В такой слепой любви одни, отдаваясь, теряются в мутном потоке, другие в испуге бегут от «грешной» женщины к идеалу святой мадонны. Мне бы хотелось иметь такую любовь, в которой идеальная была святая брачная ночь, восторг участия в творчестве жизни…
Знаю, что осуществление такого идеала может быть уже не к лицу мне и даже недостижимо. Но что из этого? Я говорю только о свете моих отношений к женщине. Мне понятней, правдивей, честней и даже святей моя дружба с женщиной, если я не скрываю от себя, что она держится силой моего идеала брачной ночи с ней…
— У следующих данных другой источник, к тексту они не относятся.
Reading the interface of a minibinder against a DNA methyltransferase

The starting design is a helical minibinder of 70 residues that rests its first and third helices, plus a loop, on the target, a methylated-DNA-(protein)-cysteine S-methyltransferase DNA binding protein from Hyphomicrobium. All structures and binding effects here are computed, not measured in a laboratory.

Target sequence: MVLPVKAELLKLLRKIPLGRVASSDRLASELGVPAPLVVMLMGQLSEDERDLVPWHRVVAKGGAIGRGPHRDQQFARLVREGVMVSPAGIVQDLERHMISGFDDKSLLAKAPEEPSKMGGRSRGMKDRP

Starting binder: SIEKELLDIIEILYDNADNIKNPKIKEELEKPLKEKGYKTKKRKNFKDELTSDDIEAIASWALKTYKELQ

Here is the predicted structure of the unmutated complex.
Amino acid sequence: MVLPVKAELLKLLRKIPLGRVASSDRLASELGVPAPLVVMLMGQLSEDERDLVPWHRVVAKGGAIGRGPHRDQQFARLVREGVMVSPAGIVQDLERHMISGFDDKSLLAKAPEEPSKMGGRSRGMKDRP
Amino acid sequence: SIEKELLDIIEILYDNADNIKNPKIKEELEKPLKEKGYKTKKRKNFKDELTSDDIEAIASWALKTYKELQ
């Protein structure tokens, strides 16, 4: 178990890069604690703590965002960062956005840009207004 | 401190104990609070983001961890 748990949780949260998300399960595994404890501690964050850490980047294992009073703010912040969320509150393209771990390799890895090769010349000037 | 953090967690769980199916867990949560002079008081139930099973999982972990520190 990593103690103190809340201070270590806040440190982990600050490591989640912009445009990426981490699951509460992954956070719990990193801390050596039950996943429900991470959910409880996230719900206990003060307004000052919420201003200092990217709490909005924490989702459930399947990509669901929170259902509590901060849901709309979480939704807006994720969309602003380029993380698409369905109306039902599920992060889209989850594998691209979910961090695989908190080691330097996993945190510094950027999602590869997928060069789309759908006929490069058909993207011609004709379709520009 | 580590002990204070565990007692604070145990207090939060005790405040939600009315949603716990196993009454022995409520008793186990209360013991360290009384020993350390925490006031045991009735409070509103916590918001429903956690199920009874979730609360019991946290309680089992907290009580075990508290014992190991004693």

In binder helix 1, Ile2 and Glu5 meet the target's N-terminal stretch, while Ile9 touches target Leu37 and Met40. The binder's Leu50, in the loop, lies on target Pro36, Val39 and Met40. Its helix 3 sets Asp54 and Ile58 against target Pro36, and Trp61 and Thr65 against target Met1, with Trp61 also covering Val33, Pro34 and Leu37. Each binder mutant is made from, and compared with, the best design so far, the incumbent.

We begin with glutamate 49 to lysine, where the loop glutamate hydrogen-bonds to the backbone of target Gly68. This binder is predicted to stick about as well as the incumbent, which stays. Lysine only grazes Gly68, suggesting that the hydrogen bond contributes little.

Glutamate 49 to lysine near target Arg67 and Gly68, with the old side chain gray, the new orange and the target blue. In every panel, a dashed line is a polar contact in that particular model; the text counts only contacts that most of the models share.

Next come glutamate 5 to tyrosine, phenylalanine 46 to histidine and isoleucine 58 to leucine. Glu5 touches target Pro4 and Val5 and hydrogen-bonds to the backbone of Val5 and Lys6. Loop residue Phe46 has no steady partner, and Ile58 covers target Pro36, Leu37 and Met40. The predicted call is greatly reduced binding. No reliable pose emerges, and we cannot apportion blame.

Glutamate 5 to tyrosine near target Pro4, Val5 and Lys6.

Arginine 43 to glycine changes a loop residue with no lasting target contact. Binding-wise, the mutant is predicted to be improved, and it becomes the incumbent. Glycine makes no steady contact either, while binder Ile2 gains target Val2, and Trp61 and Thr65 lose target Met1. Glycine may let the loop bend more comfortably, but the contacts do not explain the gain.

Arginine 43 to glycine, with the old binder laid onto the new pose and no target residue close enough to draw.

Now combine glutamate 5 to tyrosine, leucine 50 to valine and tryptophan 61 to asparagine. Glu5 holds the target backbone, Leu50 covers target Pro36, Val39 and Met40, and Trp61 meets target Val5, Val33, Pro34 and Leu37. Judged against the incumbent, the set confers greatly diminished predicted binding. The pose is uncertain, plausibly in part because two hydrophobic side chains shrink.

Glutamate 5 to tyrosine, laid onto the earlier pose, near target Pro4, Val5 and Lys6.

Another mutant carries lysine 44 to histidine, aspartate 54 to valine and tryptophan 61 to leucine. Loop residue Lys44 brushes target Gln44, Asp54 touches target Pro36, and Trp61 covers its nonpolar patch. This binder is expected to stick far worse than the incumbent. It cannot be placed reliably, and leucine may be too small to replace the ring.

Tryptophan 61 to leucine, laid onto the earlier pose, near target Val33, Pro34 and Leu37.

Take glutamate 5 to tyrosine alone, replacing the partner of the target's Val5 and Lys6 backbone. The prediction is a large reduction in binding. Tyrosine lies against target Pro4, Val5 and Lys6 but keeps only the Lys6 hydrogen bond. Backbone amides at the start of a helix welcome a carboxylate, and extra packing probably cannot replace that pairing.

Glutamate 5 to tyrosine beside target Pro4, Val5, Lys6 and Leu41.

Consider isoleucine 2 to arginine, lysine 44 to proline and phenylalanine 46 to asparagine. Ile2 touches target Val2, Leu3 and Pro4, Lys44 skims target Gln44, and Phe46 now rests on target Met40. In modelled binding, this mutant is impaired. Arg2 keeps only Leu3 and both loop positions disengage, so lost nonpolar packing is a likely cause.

Почему же мне стоять спиной к ней — какой вздор предрассудка, какое недоверие к себе самому и унижение. Я вчера отправил тебе поздравительную открытку, но сегодня получил твое письмо и, к счастью, у меня есть время тебе написать. Мне пишется тебе очень легко. Правда, вероятно, мне не надо было писать тебе слова о возможном непонимании моего художества: это задело тебя, по правде говоря, совсем с неожиданной для меня стороны. А я хотел сказать совсем другое, очень приятное для тебя, что живая Козочка в настоящем просто мне дороже, чем написанная и отданная мной в книгах людям, это уже не мое, а Козочка моя. Не говорю ли я опять ненужные слова? Едва ли, если ты пишешь мне, что держишься за дружбу со мной «внешними и внутренними руками». Удивляюсь, как это ты можешь писать после занятий на службе. Разве нет у тебя своего интимного часа, когда уложишь сыночка?.. По-моему, надо как-то устроить, завоевать себе такой час. Может быть, ты молишься на ночь и так удовлетворяешь себя. Я разучился молиться как все, но вся моя любовь к делу своему каким-то образом, наверно, выходит из молитвы.
Письмо.
Я начал во имя твое, архангельская, дикая, лесная Коза, особое ласковое хозяйство: завел папку в 1/4 листа, куда помещаю и твои письма, и наброски свои, и мельчайшие, в куриный носок, повести, из твоего «быта», если хочешь, поэмы. Любую из этих вещиц я бы мог напечатать, но этого не будет без совета с тобой. Видишь ли, я разумный хозяин, недаром же мне в субботу будет 100 лет, я не хочу в этом хозяйстве затрачивать «основной капитал» и потому у меня правило: лучше отказаться от процентов, чем волновать самый источник их, лесную Козу. Мне очень понравилось, что ты от моего хозяйства пришла в «дикий восторг», это значит — я отличный хозяин. Но я тоже доволен, что письмо твое нерастрепанное и ты по-своему тоже хозяйствуешь. Непременно! И то «важное», о чем ты хочешь спросить меня или сказать сама, тоже пусть будет в меру и счет. Не по тем причинам я это говорю, что может письмо твое попасть в другие руки (это нет), а что очень об этом трудно сказать в письме. Но возможно, это мне трудно, ведь я литератор, меня так увлекают воображение, слова! а у тебя это выйдет легко и свободно. Ты мне очень, очень много уже рассказала о себе, но есть моменты в твоей жизни, совершенно мне непонятные, и я умру, но не спрошу тебя об этом в письме. Напротив, у тебя выходит как-то удивительно просто, вот хотя бы о тех глупостях, которые писал я, мог бы наделать, питаясь в Питере неделю вином. Ты пишешь: «ломаю голову, чтобы догадаться, какие это глупости». И признаюсь, я сам теперь ломаю голову, чтобы представить себе возможные глупости. Многое, правда, кажется только, а на самом деле и нет ничего.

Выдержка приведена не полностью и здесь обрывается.